# REQUIRED ACTION:
Transcribe the material from its first line onward, ending with the line that contains "The predicted pose" and adding nothing beyond it.

# DATA EXCERPTS:
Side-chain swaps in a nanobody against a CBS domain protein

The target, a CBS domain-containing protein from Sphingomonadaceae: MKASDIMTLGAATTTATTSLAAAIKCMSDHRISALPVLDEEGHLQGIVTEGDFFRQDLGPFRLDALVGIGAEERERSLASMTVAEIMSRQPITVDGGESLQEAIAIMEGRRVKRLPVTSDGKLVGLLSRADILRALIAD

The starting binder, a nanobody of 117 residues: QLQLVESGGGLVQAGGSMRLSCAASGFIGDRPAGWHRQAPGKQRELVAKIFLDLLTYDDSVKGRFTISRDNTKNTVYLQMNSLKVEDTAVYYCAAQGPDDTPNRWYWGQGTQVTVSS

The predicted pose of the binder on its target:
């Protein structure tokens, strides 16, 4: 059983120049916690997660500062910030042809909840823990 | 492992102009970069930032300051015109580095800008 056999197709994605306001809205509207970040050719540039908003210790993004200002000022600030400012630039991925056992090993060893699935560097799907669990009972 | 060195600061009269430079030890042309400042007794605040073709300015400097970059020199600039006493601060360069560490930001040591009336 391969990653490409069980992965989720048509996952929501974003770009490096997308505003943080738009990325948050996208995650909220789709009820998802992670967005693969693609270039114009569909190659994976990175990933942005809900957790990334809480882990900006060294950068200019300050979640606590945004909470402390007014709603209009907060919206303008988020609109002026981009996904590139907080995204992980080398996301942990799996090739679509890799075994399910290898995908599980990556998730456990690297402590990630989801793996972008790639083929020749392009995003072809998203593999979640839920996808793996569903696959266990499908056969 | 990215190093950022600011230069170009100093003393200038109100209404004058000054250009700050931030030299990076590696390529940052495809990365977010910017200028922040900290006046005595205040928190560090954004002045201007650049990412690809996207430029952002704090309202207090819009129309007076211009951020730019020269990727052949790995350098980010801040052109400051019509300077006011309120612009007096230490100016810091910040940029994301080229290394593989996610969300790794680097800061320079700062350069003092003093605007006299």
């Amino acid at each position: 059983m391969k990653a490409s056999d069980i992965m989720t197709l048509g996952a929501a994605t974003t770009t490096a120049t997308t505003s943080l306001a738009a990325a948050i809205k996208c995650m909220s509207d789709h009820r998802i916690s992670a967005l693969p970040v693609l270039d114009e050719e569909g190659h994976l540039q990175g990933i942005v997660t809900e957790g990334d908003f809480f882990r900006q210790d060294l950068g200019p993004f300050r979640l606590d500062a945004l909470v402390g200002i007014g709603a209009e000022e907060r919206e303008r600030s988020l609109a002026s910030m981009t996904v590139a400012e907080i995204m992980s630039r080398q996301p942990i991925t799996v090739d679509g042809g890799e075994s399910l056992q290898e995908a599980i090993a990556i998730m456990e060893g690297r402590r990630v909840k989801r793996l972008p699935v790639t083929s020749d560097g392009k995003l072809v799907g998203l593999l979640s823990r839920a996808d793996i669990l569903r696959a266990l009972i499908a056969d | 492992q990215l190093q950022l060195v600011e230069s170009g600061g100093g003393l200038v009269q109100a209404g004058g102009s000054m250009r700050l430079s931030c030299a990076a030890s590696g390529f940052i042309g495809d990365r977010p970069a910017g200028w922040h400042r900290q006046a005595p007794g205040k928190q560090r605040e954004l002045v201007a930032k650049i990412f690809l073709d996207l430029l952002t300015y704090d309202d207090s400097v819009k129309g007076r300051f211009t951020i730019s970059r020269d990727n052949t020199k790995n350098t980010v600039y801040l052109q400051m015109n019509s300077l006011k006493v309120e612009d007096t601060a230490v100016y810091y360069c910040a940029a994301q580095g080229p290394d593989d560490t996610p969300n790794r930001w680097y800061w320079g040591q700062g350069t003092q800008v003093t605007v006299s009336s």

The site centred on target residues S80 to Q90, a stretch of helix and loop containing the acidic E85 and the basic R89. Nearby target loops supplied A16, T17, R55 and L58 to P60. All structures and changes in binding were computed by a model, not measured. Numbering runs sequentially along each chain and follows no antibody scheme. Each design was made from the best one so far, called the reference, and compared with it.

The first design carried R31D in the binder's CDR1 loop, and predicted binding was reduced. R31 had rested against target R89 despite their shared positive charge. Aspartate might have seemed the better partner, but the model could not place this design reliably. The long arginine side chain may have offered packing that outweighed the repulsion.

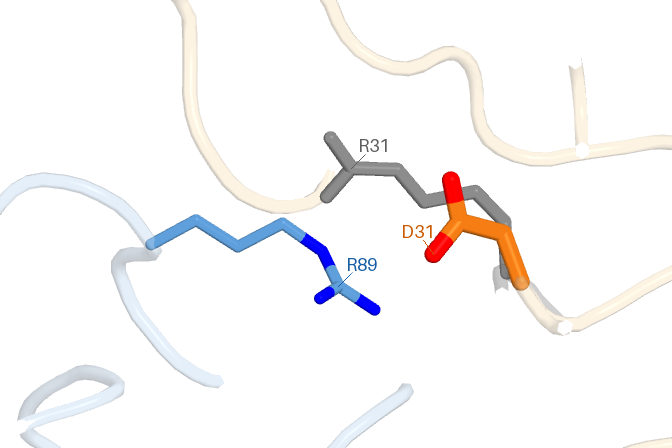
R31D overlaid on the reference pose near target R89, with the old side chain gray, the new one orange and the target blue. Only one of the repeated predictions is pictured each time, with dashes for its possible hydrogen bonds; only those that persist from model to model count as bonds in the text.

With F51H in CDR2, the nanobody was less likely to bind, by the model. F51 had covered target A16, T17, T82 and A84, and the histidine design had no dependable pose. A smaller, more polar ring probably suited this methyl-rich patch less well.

# COMPLETED TASK:
Side-chain swaps in a nanobody against a CBS domain protein

The target, a CBS domain-containing protein from Sphingomonadaceae: MKASDIMTLGAATTTATTSLAAAIKCMSDHRISALPVLDEEGHLQGIVTEGDFFRQDLGPFRLDALVGIGAEERERSLASMTVAEIMSRQPITVDGGESLQEAIAIMEGRRVKRLPVTSDGKLVGLLSRADILRALIAD

The starting binder, a nanobody of 117 residues: QLQLVESGGGLVQAGGSMRLSCAASGFIGDRPAGWHRQAPGKQRELVAKIFLDLLTYDDSVKGRFTISRDNTKNTVYLQMNSLKVEDTAVYYCAAQGPDDTPNRWYWGQGTQVTVSS

The predicted pose of the binder on its target:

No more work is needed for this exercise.